Data from Tables 3 and 4 indicate that the nuclear maturation rates of BCB+ and BCB− oocytes were not affected by seasonality, but the effect of seasonality on the proportion of these oocytes obtained in the summer and winter was remarkable. Adamiak et al. (2005), demonstrated that feeding donors twice their nutritional requirements for maintenance increases the number of follicles from 4 to 8 mm and the number of embryos produced. By contrast, malnutrition due to seasonal issues has negative implications on the resumption of meiosis, number of follicles, and oocyte quality (Santos et al., 2008).
In this work, mainly cattle of Bos primigenius indicus breeds such as Nellore were used. These animals are more resistant to tropical conditions (Wolfenson et al., 2000) like high temperature and humidity than breeds evolved in Europe (e.g. Angus and Holstein; Hansen, 2004; Paula-Lopes et al., 2003). The ovaries were collected at slaughterhouses in Campos dos Goytacazes (RJ, Brazil) where the tropical conditions are intense. Thus, the effect of seasonality influenced by nutrition becomes more evident than the thermal stress during summer.

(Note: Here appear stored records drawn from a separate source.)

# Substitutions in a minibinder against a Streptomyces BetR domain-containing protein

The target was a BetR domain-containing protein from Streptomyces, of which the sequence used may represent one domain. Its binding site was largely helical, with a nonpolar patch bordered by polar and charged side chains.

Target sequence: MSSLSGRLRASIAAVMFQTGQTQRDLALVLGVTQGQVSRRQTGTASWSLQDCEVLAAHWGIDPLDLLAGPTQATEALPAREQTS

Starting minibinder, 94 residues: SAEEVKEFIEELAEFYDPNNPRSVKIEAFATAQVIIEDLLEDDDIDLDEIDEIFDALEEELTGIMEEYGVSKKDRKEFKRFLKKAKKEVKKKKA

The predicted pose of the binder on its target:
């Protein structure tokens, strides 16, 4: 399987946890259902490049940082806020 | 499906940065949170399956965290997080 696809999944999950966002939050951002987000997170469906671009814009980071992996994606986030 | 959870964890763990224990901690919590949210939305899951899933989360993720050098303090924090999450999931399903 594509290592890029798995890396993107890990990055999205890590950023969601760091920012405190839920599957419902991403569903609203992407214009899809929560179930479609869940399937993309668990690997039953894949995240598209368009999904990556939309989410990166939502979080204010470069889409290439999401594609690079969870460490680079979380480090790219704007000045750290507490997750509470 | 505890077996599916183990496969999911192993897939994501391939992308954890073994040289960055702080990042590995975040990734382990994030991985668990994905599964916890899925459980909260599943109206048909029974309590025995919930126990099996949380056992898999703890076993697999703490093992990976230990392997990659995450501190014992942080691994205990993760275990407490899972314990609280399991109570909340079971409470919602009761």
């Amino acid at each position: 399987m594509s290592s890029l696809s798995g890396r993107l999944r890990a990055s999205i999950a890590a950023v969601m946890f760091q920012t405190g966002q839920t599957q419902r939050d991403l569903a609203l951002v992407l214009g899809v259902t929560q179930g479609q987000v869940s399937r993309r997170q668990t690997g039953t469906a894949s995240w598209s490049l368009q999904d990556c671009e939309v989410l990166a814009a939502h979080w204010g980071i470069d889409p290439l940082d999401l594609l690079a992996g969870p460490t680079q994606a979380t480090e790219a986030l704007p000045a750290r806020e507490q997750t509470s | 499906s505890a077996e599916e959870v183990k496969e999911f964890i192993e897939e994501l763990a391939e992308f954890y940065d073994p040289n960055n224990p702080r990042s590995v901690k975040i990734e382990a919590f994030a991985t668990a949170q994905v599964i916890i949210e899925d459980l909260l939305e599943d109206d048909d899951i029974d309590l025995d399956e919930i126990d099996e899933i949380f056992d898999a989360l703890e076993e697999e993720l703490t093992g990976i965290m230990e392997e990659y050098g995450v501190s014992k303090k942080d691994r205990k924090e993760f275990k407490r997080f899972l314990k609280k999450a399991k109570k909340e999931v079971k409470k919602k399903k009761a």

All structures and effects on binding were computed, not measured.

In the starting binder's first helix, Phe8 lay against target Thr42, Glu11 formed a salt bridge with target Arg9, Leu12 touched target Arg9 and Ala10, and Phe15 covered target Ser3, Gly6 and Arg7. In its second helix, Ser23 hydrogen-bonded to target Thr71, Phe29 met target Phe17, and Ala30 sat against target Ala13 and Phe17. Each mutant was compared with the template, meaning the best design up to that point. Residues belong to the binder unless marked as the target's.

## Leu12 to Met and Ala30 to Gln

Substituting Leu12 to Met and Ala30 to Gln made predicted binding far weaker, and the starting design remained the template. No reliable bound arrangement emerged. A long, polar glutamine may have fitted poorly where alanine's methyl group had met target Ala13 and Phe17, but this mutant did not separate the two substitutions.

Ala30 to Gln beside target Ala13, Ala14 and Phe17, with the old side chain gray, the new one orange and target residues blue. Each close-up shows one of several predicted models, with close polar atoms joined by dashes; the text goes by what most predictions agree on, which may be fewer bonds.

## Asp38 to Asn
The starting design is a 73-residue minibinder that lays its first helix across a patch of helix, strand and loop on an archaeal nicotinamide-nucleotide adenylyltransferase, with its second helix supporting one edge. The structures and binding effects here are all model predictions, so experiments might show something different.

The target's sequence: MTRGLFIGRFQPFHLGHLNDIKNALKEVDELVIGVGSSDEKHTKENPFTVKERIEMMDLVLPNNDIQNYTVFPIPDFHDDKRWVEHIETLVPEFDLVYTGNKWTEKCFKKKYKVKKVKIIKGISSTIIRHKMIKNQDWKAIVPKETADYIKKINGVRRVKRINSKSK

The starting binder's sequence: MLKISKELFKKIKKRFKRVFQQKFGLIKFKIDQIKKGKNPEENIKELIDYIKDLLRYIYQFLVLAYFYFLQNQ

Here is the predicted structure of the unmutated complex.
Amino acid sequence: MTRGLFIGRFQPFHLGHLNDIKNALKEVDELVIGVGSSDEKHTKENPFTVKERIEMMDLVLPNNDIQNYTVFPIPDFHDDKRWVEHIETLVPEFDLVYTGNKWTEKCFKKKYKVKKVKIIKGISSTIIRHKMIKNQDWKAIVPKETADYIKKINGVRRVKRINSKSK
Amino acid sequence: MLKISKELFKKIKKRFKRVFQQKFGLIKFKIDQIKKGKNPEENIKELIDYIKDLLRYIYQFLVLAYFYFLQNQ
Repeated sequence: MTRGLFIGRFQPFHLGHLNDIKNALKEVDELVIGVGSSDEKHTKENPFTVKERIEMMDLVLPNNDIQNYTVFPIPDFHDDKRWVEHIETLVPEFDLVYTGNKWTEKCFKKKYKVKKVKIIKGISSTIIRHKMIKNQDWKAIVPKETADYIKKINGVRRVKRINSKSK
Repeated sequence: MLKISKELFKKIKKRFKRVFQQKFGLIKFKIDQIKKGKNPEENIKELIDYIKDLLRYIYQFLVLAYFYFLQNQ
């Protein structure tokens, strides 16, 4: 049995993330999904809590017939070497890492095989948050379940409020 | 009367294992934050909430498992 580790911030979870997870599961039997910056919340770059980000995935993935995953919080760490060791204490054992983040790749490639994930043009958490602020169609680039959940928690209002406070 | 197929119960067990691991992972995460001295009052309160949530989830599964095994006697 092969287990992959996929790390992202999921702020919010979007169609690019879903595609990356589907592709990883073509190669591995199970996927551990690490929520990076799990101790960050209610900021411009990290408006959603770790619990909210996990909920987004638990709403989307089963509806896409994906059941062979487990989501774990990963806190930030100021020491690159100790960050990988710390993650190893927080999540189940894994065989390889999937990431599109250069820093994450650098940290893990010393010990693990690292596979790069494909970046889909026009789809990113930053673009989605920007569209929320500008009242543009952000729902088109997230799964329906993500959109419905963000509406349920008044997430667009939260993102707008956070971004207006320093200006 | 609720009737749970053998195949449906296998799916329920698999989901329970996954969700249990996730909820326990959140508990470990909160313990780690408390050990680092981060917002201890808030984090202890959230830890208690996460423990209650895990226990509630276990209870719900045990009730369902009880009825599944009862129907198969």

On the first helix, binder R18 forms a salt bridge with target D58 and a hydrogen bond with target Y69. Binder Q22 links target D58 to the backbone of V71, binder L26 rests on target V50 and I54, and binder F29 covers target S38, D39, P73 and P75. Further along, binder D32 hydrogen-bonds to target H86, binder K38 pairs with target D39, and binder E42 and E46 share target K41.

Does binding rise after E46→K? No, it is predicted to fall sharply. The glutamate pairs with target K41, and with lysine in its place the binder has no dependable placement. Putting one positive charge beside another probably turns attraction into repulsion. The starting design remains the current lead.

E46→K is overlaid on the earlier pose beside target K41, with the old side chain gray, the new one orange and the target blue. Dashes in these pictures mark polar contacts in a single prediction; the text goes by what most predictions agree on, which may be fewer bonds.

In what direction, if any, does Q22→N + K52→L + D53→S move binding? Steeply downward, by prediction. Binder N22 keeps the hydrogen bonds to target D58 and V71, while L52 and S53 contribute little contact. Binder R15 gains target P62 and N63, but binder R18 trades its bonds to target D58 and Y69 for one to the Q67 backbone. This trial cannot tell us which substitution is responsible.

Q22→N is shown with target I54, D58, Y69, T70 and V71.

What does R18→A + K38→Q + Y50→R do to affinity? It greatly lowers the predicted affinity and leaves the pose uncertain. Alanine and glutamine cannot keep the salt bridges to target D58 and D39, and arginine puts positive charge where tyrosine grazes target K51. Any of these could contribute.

In view of the above considerations, it can be concluded that the season can influence the percentage of oocytes best suited for in vitro embryo production in situations in which oocyte donors receive feed exclusively on pasture. Additionally, the brilliant cresyl blue method is effective to determine the effect of seasonality on the competence of bovine oocytes to achieve nuclear maturation.